The bombings were full of symbolism. They took place the day after leaked information that Salah Abdeslam, the lone surviving Paris attacker, would cooperate after his arrest. The Islamic State insists Brussels was not retaliation but rather a pledge never to stop. The explosions at the Brussels airport were in front of the American Airlines counter, a message to the United States. And the attacks on the metro station were near the European Commission, and Brussels is also home to NATO. Commission President Jean-Claude Juncker was barricaded inside with the head of the European Council, Donald Tusk, who spoke of his shock by the bombings.

It will be written that Europe is at war, as though Europe and the entire West have not already been at war in Afghanistan, Iraq, Libya and Syria for the last two decades, with hundreds of thousands of victims and many, too many, massacres of civilians.

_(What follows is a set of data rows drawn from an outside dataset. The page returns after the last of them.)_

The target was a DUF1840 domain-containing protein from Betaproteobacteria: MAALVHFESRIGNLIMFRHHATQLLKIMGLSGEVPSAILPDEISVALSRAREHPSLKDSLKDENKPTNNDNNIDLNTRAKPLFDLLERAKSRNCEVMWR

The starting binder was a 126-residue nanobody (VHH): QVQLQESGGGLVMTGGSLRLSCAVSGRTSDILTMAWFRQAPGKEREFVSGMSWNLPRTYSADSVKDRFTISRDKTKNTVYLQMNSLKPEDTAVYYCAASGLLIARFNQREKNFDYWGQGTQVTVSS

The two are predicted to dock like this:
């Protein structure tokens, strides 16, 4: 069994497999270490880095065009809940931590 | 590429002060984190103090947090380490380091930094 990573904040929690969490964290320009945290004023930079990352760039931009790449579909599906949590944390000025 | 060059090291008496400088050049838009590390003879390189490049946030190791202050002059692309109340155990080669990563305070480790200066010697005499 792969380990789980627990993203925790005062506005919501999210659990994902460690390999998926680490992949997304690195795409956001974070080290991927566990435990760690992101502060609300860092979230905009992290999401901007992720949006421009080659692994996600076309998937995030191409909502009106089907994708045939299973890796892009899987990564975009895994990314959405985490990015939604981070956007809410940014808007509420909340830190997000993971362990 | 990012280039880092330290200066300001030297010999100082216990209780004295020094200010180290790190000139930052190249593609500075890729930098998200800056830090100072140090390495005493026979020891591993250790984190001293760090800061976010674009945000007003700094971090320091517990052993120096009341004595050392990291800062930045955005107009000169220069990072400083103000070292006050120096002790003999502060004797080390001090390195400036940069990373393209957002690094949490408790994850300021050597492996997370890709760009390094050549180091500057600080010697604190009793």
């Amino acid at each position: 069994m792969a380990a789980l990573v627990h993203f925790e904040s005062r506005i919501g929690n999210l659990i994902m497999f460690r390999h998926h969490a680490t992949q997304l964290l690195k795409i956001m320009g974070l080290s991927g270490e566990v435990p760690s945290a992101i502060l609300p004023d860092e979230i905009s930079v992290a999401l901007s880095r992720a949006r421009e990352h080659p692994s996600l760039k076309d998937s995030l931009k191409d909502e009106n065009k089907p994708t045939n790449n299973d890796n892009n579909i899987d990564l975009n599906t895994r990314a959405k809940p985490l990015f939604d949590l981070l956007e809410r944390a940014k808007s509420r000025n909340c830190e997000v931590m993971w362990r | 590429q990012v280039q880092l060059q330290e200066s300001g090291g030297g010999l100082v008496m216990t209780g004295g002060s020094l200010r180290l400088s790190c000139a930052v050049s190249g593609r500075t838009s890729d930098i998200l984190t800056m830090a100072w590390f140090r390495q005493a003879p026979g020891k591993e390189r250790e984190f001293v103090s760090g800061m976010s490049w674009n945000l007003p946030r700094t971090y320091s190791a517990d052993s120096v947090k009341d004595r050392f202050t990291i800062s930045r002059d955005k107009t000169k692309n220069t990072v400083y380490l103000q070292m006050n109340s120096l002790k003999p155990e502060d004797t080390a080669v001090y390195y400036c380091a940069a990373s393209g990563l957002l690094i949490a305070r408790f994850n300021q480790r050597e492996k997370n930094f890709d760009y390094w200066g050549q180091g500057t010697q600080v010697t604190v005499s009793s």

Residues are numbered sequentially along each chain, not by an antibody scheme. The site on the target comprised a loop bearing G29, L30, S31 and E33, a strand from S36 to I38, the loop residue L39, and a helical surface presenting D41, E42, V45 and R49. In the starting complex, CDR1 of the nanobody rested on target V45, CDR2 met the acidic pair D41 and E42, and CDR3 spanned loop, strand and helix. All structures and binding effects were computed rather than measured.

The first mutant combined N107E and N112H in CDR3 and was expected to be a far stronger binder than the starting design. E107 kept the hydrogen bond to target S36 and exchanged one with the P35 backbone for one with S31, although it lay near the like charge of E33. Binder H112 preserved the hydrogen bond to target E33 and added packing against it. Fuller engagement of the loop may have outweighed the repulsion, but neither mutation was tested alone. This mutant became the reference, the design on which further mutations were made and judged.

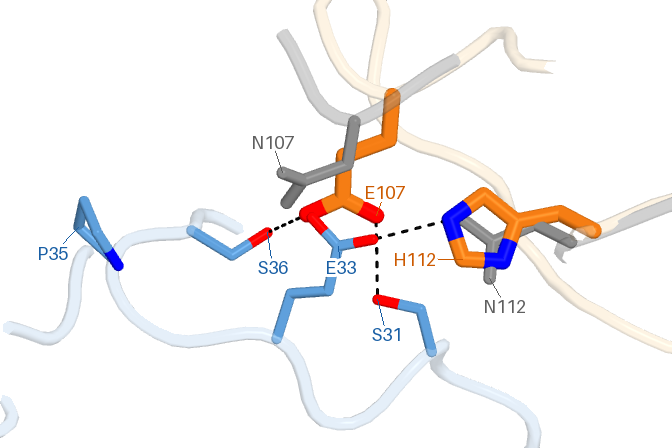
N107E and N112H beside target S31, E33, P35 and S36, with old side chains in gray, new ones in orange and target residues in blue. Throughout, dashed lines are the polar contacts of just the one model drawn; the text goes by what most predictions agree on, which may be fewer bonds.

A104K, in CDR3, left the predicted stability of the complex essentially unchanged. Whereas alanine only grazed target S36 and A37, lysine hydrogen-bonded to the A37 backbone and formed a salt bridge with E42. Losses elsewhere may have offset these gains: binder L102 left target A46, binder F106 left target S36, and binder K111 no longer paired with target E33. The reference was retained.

Maybe the West has forgotten — insulated from the killing as it is thanks to remote-controlled drones. Maybe it has forgotten France’s new post-colonial enterprises in Mali, Niger and Chad. As if having destroyed and helped to destroy with Western wars three states of the Middle East was an exotic and marginal arabesque.

This is the beginning of the sowing of hatred that inevitably occurs when E.U. capitals explode. It’s the side of Europe that beats refugees in Calais for writing “we are not terrorists” on their picket signs and rejects refugees fleeing poverty and conflict we caused. It’s the Europe busy erecting walls and barbed wire and “hunting for aliens,” piling on resentment, funding repressive regimes and delivering desperate human beings into the hands of Sultan Erdogan, the Turkish leader who has fanned flames of war in Syria by training (also on Europe’s behalf) the militants of al Qaeda and ISIS. (Not to mention perilously engaged in a ferocious repression of the Kurds, a group of his own people.)

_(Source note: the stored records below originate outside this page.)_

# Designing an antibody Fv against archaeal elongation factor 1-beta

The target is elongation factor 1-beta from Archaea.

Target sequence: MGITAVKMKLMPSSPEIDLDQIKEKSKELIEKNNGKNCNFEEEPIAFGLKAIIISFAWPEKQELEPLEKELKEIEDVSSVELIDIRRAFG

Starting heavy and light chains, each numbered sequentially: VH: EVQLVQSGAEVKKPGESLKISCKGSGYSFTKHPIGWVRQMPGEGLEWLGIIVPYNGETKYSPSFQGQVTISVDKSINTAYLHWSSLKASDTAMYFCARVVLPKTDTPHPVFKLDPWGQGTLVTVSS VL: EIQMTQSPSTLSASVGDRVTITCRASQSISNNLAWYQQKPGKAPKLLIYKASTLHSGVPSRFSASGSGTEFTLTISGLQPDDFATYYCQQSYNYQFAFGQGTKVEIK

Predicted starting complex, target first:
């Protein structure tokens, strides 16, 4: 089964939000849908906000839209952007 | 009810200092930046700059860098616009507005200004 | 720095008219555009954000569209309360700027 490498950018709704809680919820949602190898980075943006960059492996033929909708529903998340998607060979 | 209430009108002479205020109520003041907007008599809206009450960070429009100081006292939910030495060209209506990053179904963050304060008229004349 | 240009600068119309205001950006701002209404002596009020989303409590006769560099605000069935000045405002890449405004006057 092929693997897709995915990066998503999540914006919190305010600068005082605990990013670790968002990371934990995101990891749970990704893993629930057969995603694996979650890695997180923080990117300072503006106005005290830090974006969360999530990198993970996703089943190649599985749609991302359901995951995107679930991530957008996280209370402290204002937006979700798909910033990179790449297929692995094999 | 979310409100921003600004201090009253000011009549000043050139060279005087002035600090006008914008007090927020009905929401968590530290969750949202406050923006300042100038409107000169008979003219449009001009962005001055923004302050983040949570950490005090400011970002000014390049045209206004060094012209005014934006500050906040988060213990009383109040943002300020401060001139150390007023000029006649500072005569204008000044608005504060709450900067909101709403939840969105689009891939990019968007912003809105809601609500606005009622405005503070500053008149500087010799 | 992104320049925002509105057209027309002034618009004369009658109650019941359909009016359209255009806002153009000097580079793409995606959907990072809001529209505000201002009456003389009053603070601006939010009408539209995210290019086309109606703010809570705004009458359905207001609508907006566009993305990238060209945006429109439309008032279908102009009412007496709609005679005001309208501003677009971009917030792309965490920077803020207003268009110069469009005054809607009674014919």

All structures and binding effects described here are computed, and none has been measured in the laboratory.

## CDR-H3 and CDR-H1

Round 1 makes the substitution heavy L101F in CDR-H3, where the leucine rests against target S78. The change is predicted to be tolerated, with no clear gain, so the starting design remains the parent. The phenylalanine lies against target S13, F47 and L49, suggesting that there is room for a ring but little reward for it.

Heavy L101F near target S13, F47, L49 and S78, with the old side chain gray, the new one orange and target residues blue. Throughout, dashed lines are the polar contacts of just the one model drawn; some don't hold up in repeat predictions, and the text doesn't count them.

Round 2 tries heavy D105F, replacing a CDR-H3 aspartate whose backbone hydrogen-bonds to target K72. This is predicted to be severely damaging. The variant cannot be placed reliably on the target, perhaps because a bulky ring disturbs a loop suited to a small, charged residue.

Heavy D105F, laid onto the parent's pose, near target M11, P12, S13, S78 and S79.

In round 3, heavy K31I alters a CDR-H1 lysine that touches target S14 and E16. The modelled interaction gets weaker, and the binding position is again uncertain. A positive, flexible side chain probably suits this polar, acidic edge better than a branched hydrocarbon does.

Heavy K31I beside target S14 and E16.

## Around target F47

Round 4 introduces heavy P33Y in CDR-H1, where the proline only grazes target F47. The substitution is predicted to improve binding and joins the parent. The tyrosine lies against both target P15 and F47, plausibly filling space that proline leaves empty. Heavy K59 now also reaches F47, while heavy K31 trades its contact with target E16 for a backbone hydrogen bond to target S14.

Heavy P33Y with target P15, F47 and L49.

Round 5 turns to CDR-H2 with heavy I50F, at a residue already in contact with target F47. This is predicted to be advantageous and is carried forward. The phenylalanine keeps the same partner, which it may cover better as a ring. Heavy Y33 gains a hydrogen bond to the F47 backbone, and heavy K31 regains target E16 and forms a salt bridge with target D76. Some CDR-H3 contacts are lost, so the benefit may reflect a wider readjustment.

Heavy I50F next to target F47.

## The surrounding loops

This trail of blood will not end by invoking the quasi-objective role of the intelligence service, because often Western intelligence has turned a blind eye to the phenomenon of foreign fighters who went to fight Assad and ended up at NATO training camps in Turkey. But mainly because the countries of the allied front in the war in Syria — the U.S., Russia, Britain, Qatar, Turkey — all have opposing interests to say the least, not to mention the criminal hegemony of Saudi Arabia, the eternal economic and military reference point for the West.

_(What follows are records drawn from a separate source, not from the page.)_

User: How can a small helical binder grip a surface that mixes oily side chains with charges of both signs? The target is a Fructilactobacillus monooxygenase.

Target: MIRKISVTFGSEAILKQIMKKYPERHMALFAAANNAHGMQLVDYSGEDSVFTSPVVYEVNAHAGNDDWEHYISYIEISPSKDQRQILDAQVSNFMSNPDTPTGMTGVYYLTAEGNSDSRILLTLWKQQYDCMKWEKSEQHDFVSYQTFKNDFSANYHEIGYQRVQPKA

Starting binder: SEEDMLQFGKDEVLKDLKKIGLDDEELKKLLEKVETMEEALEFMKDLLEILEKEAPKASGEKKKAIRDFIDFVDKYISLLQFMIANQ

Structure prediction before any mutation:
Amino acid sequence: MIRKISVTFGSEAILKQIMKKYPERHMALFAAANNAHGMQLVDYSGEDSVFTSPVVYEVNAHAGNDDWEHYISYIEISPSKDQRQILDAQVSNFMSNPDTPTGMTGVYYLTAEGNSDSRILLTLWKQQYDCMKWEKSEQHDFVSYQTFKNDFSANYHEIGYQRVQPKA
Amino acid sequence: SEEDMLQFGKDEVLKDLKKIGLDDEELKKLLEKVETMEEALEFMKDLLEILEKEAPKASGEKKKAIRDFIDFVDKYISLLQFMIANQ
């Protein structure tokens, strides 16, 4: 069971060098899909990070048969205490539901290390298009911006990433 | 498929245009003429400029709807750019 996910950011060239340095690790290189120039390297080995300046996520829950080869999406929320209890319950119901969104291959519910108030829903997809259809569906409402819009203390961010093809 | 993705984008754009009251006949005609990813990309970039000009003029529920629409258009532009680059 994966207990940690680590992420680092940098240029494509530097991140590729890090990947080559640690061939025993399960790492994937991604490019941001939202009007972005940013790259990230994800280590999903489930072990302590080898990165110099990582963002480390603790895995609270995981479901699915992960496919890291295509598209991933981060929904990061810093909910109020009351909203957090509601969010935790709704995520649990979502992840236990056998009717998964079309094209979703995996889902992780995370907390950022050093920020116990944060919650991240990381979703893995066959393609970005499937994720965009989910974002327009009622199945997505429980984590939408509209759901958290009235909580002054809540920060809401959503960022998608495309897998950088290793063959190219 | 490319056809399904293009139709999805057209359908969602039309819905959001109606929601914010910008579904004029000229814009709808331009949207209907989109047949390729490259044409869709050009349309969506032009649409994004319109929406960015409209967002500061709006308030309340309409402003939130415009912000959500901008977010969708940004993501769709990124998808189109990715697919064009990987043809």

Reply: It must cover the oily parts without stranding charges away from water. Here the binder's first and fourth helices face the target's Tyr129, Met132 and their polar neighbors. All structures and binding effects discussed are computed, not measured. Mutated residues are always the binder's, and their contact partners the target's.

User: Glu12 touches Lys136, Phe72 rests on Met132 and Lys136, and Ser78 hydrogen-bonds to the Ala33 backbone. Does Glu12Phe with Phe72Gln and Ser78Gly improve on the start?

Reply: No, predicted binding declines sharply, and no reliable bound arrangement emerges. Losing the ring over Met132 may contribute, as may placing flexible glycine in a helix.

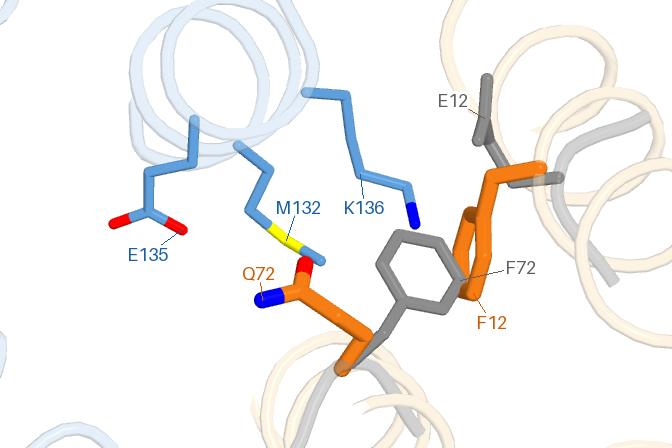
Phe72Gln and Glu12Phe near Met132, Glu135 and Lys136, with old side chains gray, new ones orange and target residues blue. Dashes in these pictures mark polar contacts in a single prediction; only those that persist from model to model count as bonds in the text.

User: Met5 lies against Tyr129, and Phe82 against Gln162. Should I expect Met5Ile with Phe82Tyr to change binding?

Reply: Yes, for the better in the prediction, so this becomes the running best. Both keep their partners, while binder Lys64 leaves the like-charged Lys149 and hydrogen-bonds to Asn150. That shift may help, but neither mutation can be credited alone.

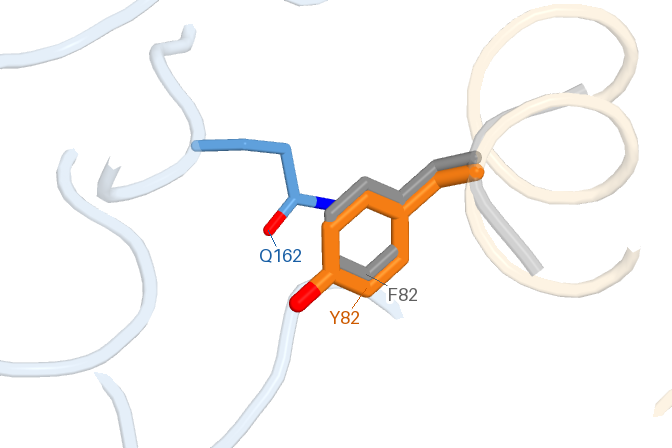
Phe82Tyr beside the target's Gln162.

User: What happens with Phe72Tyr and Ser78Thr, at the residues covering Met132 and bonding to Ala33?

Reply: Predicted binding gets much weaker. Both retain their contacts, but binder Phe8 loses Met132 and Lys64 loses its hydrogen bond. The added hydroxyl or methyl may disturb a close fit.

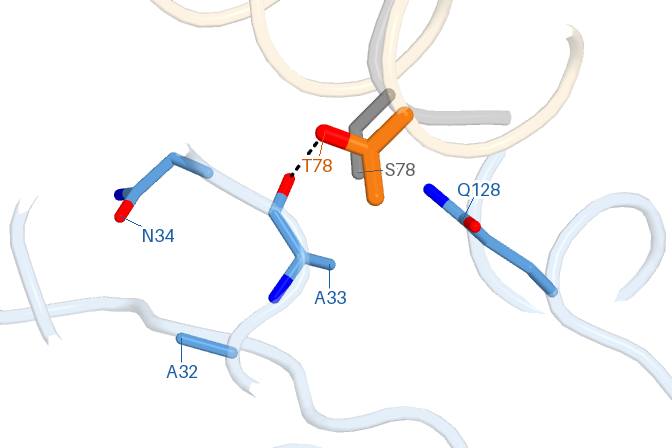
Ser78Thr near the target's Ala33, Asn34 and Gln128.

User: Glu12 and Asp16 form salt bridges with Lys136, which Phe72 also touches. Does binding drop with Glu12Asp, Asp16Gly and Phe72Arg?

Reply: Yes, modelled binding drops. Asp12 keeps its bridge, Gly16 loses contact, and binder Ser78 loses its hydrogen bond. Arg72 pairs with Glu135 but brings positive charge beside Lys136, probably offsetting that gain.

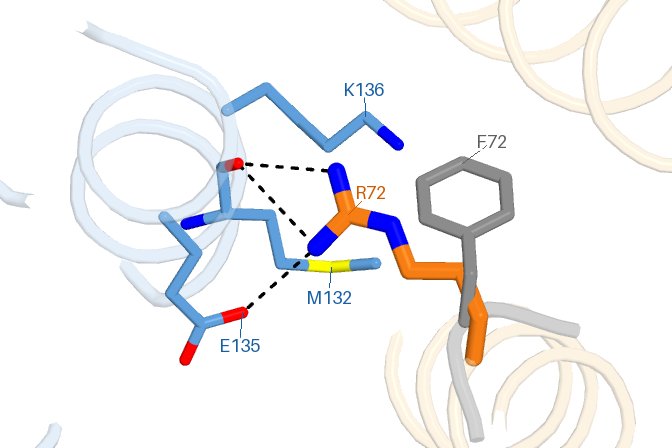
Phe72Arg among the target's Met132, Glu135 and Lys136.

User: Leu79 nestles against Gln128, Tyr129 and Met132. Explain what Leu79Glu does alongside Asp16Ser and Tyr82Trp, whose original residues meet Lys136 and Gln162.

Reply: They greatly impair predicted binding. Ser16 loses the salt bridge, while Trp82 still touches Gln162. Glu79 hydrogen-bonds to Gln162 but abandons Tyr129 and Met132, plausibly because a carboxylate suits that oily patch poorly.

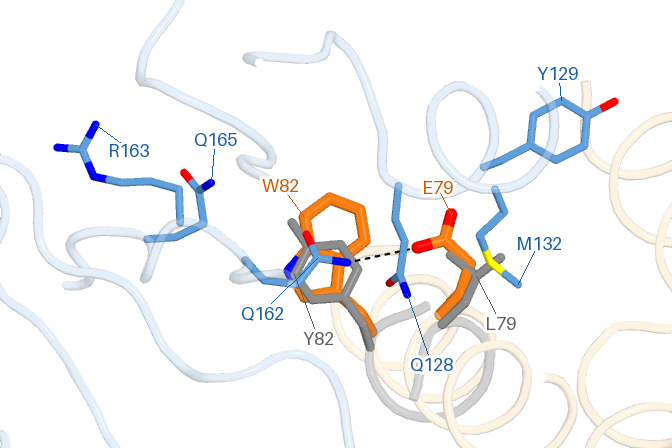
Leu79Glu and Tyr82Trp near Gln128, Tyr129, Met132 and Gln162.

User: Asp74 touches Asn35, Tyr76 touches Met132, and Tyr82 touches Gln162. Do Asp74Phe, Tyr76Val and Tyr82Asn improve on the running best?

The only way to stop the Islamic State is by taking the fertile soil of war and hatred out from under its feet. Stop the bloody wars. Resolve the crises, such as the Israeli-Palestinian conflict, which remain hot embers beneath the ashes that fuel armed jihadism. And it is possible to cool these flames, as the U.S.-Iran agreement demonstrates.

Until we do, we’ll remain stuck in this spiral: war, terrorism, war, terrorism.